The expected output is each line below containing "predictions", copied in full.

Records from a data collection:
···
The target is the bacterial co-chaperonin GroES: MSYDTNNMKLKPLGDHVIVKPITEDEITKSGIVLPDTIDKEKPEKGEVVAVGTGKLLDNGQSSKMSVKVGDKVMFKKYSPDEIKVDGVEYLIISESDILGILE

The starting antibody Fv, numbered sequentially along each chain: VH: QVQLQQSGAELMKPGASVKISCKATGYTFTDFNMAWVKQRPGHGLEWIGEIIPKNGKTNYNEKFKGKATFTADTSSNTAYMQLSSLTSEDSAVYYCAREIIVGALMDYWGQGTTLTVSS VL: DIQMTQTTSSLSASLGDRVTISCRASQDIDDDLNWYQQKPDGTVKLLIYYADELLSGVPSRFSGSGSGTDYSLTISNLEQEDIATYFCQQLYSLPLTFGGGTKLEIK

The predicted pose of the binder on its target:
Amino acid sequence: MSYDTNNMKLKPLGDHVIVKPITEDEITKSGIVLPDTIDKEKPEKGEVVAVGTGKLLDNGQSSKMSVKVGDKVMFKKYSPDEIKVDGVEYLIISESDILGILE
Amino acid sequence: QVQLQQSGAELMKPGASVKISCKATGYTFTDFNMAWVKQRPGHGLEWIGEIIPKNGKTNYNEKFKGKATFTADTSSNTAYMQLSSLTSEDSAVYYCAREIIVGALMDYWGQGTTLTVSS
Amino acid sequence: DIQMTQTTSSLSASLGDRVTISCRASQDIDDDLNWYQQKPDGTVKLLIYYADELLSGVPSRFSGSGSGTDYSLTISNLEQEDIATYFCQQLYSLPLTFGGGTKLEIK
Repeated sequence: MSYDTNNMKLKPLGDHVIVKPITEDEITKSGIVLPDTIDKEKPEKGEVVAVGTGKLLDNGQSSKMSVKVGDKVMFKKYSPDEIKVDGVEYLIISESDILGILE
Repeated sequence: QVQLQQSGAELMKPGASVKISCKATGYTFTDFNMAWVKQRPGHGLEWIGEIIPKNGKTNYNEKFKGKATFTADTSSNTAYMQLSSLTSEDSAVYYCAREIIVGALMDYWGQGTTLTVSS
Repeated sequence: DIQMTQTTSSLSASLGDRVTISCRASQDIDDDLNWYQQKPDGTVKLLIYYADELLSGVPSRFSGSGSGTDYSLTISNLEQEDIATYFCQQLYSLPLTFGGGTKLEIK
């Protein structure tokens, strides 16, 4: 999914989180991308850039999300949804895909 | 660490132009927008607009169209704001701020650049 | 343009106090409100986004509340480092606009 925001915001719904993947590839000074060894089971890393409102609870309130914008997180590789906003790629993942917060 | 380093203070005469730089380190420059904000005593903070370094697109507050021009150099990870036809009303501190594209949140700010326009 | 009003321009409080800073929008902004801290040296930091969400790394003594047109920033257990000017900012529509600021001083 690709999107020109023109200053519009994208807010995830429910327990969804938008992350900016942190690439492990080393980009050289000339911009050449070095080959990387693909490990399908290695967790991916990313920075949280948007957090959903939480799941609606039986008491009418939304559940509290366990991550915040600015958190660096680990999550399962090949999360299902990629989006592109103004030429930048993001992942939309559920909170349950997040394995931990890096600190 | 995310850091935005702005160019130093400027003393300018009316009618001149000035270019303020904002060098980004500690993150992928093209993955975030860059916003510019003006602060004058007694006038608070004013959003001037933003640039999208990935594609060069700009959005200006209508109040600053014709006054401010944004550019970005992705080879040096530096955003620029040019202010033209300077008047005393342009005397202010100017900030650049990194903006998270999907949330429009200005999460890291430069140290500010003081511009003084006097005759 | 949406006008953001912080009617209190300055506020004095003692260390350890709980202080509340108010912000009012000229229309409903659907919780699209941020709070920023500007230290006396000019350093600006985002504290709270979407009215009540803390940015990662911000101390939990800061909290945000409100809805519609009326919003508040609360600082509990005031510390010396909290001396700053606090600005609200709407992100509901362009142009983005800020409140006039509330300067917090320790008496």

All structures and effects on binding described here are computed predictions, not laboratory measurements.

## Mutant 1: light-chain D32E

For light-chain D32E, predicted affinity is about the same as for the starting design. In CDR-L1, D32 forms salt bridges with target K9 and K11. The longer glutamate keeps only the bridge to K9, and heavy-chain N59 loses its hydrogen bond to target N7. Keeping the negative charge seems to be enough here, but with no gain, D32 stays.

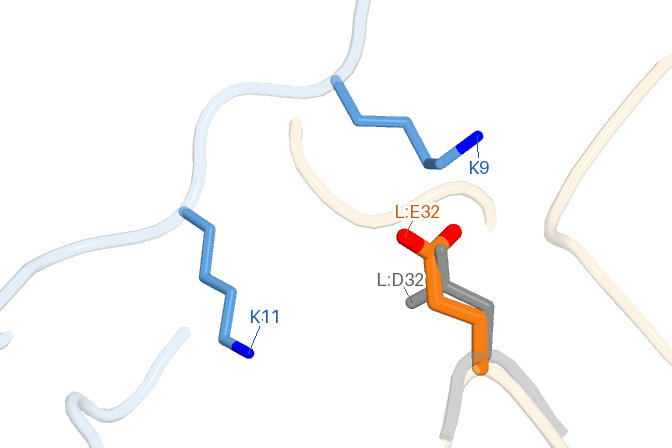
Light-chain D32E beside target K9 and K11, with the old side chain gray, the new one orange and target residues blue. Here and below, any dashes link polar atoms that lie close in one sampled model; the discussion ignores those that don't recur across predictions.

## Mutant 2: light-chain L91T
···
◆ **Response below**
All structures and effects on binding described here are computed predictions, not laboratory measurements.
Light-chain D32E beside target K9 and K11, with the old side chain gray, the new one orange and target residues blue. Here and below, any dashes link polar atoms that lie close in one sampled model; the discussion ignores those that don't recur across predictions.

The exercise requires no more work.